I’m not sure I’m crazy about commercializing space. But as Klare argues:
- The world is entering an era of pervasive, unprecedented resource scarcity.
- Many of the major resource reserves that have sustained global economic growth over the past 60 years are facing systemic depletion.
- Just replacing the lost output from exhausted deposits will require a major effort of exploration and development.
- Forbidding, hard-to-access locations are increasingly becoming the primary focus for the mining industry and agricultural enterprises.
- Innovative technologies are the key to developing another kind of resource frontier.
To sum up, the pursuit of mineral reserves in remote and hazardous locations is part of a concerted drive by government and resource firms to gain control over whatever remains of the world’s raw materials base, and we need to harness all available capabilities. There is much at stake:
- the continuation of the Industrial Age
- the continued availability of energy and mineral supplies for political and military survival
- an adequate supply of iron, cobalt, nickel, titanium, and specialty metals for arms production
- a reliable supply of uranium for nuclear capability.
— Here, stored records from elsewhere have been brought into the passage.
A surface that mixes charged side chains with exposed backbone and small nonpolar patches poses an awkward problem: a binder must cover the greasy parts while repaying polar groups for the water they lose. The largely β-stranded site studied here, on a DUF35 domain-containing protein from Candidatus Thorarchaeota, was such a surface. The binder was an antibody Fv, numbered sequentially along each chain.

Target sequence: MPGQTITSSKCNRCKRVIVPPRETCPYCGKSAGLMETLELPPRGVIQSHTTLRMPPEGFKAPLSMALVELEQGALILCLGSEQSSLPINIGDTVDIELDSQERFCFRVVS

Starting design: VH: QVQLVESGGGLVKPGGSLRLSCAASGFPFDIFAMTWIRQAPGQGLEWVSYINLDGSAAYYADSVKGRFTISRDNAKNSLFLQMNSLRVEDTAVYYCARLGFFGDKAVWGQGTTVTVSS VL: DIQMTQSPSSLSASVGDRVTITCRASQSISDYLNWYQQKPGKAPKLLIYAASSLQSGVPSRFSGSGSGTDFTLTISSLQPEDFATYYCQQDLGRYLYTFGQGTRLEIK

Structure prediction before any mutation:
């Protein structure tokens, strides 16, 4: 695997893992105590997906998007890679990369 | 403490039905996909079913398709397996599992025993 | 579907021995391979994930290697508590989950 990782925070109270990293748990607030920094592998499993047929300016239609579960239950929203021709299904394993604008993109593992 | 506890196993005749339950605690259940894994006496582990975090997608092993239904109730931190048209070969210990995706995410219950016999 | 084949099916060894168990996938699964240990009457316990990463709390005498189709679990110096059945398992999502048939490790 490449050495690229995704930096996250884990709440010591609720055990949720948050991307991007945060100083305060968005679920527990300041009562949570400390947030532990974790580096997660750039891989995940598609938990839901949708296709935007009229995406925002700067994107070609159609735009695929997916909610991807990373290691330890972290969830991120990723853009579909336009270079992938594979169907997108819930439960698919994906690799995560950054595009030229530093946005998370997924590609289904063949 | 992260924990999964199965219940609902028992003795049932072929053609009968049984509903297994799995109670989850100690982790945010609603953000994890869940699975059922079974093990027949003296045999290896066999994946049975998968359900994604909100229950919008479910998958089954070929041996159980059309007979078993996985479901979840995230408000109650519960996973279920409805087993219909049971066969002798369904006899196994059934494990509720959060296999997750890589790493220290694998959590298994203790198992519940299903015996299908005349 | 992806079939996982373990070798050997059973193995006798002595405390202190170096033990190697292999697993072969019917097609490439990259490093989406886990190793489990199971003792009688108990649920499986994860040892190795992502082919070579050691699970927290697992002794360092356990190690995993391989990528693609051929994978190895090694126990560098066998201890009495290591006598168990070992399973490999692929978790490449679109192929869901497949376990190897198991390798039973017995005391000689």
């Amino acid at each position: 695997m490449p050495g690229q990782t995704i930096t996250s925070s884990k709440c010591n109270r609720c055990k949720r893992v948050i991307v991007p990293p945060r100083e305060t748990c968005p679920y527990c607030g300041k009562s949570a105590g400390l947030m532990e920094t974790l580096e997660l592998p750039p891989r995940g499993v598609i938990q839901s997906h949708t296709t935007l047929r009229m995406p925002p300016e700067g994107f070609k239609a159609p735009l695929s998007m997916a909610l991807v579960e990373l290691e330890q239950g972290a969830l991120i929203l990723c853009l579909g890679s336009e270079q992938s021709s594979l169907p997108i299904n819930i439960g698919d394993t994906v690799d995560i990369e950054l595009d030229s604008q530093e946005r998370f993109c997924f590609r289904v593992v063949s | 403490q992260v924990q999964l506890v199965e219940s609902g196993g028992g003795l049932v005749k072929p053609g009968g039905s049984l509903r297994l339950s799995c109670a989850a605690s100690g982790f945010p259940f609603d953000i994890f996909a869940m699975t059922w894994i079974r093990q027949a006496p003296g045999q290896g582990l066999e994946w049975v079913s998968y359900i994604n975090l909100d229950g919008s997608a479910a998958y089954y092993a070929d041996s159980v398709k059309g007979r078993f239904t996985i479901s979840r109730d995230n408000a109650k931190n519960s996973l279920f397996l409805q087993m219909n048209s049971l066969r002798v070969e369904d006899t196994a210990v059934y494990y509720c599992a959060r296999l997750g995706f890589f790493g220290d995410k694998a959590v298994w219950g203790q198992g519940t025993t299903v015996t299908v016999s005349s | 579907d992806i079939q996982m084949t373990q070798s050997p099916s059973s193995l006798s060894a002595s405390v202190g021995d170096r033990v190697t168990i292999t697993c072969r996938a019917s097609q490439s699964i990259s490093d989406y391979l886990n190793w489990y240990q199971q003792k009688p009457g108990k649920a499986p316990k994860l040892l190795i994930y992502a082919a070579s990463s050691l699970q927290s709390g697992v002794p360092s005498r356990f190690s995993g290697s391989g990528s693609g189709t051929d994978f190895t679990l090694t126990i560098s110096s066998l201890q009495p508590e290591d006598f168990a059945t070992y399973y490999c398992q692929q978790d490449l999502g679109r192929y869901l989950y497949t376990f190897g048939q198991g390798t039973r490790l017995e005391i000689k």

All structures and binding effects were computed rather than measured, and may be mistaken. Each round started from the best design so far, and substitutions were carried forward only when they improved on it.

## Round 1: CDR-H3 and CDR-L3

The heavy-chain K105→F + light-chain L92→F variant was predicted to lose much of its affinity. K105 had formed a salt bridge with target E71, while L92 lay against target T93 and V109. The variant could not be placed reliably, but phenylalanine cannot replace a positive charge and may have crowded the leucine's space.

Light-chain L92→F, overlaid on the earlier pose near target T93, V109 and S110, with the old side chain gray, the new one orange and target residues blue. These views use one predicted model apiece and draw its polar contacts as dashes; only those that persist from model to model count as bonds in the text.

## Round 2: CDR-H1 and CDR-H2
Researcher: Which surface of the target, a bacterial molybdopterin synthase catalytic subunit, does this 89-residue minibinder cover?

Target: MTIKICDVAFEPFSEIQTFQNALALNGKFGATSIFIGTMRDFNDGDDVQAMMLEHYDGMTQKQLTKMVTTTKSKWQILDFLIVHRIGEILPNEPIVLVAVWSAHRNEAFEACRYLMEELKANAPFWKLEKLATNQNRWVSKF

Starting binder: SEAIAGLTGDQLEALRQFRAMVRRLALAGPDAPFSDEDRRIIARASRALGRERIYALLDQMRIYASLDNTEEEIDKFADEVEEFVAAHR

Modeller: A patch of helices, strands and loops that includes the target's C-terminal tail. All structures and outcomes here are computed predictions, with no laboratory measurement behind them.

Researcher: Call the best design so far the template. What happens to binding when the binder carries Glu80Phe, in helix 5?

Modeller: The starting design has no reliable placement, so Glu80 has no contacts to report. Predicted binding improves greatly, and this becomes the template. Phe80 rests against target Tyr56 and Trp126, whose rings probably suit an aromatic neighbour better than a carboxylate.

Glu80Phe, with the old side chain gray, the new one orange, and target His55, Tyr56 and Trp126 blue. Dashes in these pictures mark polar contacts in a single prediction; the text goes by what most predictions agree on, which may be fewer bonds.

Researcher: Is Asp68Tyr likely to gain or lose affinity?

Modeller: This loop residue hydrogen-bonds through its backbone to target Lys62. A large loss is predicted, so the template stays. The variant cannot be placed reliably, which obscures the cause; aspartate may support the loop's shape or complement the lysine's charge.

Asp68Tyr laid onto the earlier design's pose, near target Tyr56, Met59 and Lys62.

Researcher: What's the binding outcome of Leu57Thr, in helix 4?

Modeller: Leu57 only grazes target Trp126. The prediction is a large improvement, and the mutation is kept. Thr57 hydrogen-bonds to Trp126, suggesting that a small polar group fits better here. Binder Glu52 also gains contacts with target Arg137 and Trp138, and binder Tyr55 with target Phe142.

To reiterate, in the aftermath of the Cold War, the two superpowers have been joined by powerful new competitors in the global resource hunt. Due to their impressive rates of economic growth, Asian countries like China, India, South Korea, and Taiwan have also become major resource consumers. We are all rivals for any unexplored resource preserves beyond those now being eyed for development. As competitors, we are all facing technical and environmental limitations on the exploitation of new deposits. Compounding this situation are the devastating effects of climate change.
Not surprisingly, asteroids are a logical target for exploration and exploitation since they “contain valuable and useful materials like iron, nickel, water, and rare platinum group metals, often in significantly higher concentration than found in mines on Earth.” And just as Harry Truman did with his Declaration of Cold War, wouldn’t it be nice if our leaders would tell us that this effort is not just a search to broaden human knowledge, but a matter of national security.
[Goddard Space Flight Center in Greenbelt, Md. will provide overall mission management, systems engineering and safety and mission assurance. The University of Arizona in Tucson is the principal investigator institution. Lockheed Martin Space Systems of Denver will build the spacecraft. OSIRIS-REx is the third mission in NASA’s New Frontiers Program. NASA’s Marshall Space Flight Center in Huntsville, Ala., manages New Frontiers for NASA’s Science Mission Directorate in Washington.]
For more information on the OSIRIS-REx effort visit:
This strikes me as far-fetched, reminiscent of the grave concerns after Paul Ehrlich published *The Population Bomb*. About 1968 he explained that by now India would be depopulated because it could not be fed. All sorts of minerals and other natural resources would have been consumed more than a decade ago.
Easy oil may be over, but abundant supplies of oil and gas are changing the world economy. In Louisiana, a massive liquified natural gas terminal is being converted from import to export.
There my or may not be value in mining asteroids, but no one should be making the case on the basis of imminent mineral shortages.
Your argument re limited resources is actually with Klare. I tossed the asteroid idea out to provoke discussion. And to infer that corporations like Planetary Resources will be on the lookout for profit wherever it may be found.